PORTSMOUTH — It was just a little over a year ago when the nonprofit Four Hearts Foundation started fund-raising for a new-and-improved playground to be built on Turnpike Avenue.

Now that effort is nearing the finish line.

“We’re on our last kind of push for fund-raising,” said Kateri Chappell Buerman, who along with Laurel Handle Polselli started the Foundation in April 2022. 

Their dream is to build a playground that is bigger, safer, and all-inclusive of ages and abilities. The new playground will include zip-lines, handicapped-accessible structures for ages 0 to 5 and 5 to 12, swings, ramps, soft flooring to replace mulch, musical and play components throughout, seating and picnic tables and more.

The playground has been carefully curated with Megan O’Brien from O’Brien and Sons to be welcoming to children with special needs. One example is the “friendship swing,” which is available to all but will also serve as a therapy tool for children who struggle with eye contact and motion. 

The Town Council entered into a memorandum of understanding (MOU) with the Foundation last year, which allowed the group to go forward with fund-raising so there will be no actual construction costs to taxpayers. The town will be inheriting the facility and will be responsible for its maintenance, however.

Through fund-raisers, grants and community donations, the Foundation has raised more than $500,000 and recently purchased the structures for the playground at a cost of just over $390,000. 

“As an organization, we wrote that check to the Town of Portsmouth because our MOU is that they are to purchase the equipment. We have given the town that,” Buerman said. 

The Foundation also has $141,000 to pay a certified playground builder to construct the facility, she said. 

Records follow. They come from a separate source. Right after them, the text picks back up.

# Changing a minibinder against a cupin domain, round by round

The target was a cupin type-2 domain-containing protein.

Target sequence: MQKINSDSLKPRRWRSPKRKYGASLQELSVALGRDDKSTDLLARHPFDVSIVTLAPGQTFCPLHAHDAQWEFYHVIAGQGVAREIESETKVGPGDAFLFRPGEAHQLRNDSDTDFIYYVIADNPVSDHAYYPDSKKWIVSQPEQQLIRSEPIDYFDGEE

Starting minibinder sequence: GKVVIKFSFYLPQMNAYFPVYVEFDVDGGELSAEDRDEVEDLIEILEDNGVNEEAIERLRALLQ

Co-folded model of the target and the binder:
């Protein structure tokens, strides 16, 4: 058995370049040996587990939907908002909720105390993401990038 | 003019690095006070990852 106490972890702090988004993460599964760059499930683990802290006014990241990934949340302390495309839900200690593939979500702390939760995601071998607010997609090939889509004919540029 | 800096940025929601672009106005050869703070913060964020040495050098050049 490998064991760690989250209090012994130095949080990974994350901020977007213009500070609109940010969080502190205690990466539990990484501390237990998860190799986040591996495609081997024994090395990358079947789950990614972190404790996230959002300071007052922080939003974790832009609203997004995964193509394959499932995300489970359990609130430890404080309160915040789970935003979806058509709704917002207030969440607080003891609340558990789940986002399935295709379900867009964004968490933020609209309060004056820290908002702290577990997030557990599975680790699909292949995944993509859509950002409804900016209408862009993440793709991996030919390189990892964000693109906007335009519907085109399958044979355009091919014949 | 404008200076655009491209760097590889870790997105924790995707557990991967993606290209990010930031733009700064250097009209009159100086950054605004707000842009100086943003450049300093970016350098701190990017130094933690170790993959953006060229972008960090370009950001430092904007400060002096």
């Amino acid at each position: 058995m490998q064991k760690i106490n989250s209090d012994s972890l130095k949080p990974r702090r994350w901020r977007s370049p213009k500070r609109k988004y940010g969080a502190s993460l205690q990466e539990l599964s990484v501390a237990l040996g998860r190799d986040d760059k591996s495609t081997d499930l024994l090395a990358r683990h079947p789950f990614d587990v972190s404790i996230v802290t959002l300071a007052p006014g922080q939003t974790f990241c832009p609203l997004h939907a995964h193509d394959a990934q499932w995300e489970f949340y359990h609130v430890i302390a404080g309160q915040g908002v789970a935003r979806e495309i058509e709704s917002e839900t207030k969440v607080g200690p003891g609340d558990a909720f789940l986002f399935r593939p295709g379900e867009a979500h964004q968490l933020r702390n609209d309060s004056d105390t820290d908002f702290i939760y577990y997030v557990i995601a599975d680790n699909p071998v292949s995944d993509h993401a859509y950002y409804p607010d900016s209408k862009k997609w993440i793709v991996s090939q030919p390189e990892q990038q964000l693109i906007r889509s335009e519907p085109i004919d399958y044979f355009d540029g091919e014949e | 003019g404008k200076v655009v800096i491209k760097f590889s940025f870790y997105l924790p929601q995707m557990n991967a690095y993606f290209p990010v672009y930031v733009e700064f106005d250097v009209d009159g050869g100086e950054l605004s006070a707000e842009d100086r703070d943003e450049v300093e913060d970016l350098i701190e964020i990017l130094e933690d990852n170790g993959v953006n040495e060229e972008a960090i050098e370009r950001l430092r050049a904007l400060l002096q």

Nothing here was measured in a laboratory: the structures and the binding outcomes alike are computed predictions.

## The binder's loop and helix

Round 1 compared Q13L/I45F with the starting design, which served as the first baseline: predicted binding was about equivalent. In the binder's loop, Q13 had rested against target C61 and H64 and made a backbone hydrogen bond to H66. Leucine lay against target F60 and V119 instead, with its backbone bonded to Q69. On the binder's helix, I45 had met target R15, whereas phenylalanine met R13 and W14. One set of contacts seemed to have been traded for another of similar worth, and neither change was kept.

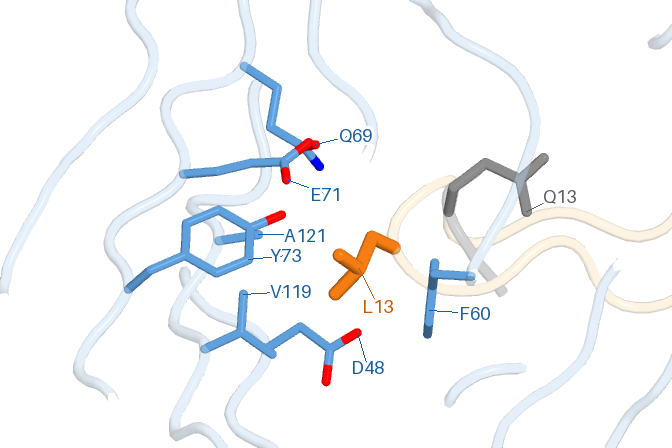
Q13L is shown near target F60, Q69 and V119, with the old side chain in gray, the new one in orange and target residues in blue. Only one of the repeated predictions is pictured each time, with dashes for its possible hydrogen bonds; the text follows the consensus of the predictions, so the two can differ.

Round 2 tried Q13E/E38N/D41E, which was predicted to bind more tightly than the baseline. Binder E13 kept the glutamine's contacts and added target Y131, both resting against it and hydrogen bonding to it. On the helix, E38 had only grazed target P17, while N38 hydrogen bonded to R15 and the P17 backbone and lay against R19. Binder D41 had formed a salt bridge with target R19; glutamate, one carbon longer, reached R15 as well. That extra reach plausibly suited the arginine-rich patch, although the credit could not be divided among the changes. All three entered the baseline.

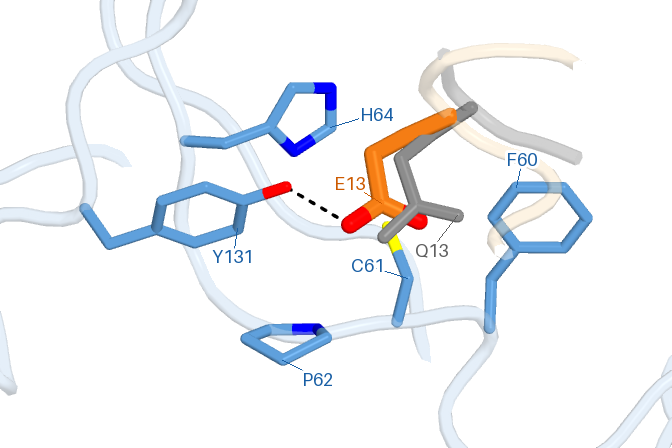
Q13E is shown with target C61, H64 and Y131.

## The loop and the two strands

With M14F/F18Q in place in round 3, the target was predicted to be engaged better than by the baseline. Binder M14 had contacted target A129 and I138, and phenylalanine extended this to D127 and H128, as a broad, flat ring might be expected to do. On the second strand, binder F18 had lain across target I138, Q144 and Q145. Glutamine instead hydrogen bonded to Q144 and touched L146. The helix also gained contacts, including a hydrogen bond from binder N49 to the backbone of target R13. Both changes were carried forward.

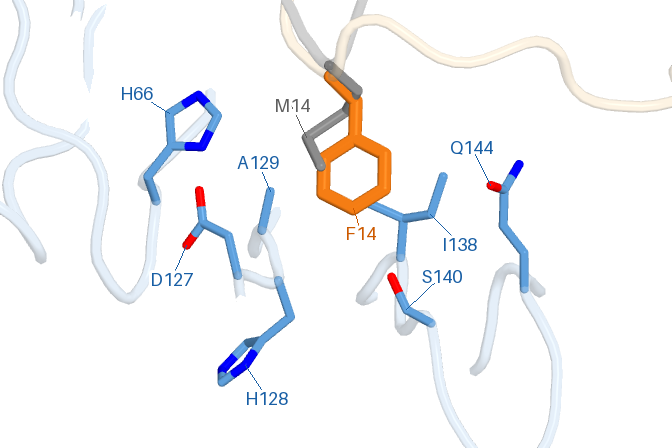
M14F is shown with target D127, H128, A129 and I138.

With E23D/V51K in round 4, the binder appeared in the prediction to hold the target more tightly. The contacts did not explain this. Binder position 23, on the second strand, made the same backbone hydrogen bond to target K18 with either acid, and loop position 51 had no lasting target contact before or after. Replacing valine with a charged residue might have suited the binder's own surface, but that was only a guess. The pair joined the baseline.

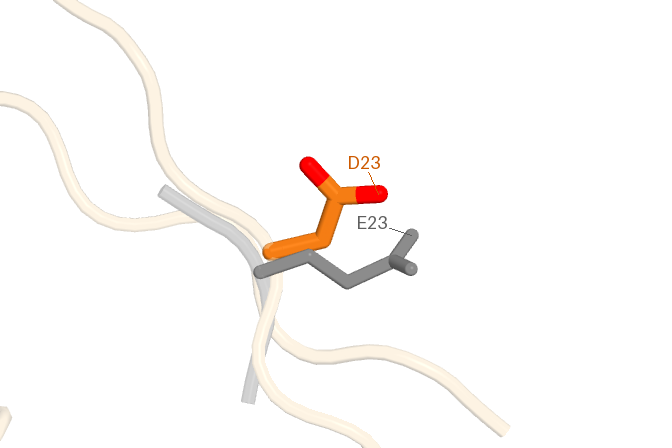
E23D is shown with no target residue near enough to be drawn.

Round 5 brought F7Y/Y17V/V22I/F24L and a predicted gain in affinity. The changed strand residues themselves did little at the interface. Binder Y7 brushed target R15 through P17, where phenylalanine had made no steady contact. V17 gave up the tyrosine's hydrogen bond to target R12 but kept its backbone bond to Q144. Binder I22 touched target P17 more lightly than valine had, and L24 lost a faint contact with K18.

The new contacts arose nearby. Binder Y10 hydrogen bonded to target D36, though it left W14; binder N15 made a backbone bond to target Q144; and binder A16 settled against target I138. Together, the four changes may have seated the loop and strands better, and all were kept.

Now it’s working on raising the needed funds for a soft, recycled, pour-in rubber flooring. That will cost $215,000, and the Foundation has about $50,000 toward that goal. The special flooring is “non-negotiable” and will make the playground more accessible, safer, and require less maintenance, Buerman said.

“That would replace the mulch that you would stereotypically see on a playground floor,” she said, adding that the rubber flooring makes it easier to push a wheelchair or stroller, and reduces injury because it’s soft and bouncy. Mulch often ends up in kids’ mouths as well, she said.

In addition, those big divots that typically form at the bottom of slides and get filled with rain — or ice, in the winter — will be non-existent, as the flooring is self-draining. “This will be allowed for it to be used all year, which is a benefit,” said Buerman.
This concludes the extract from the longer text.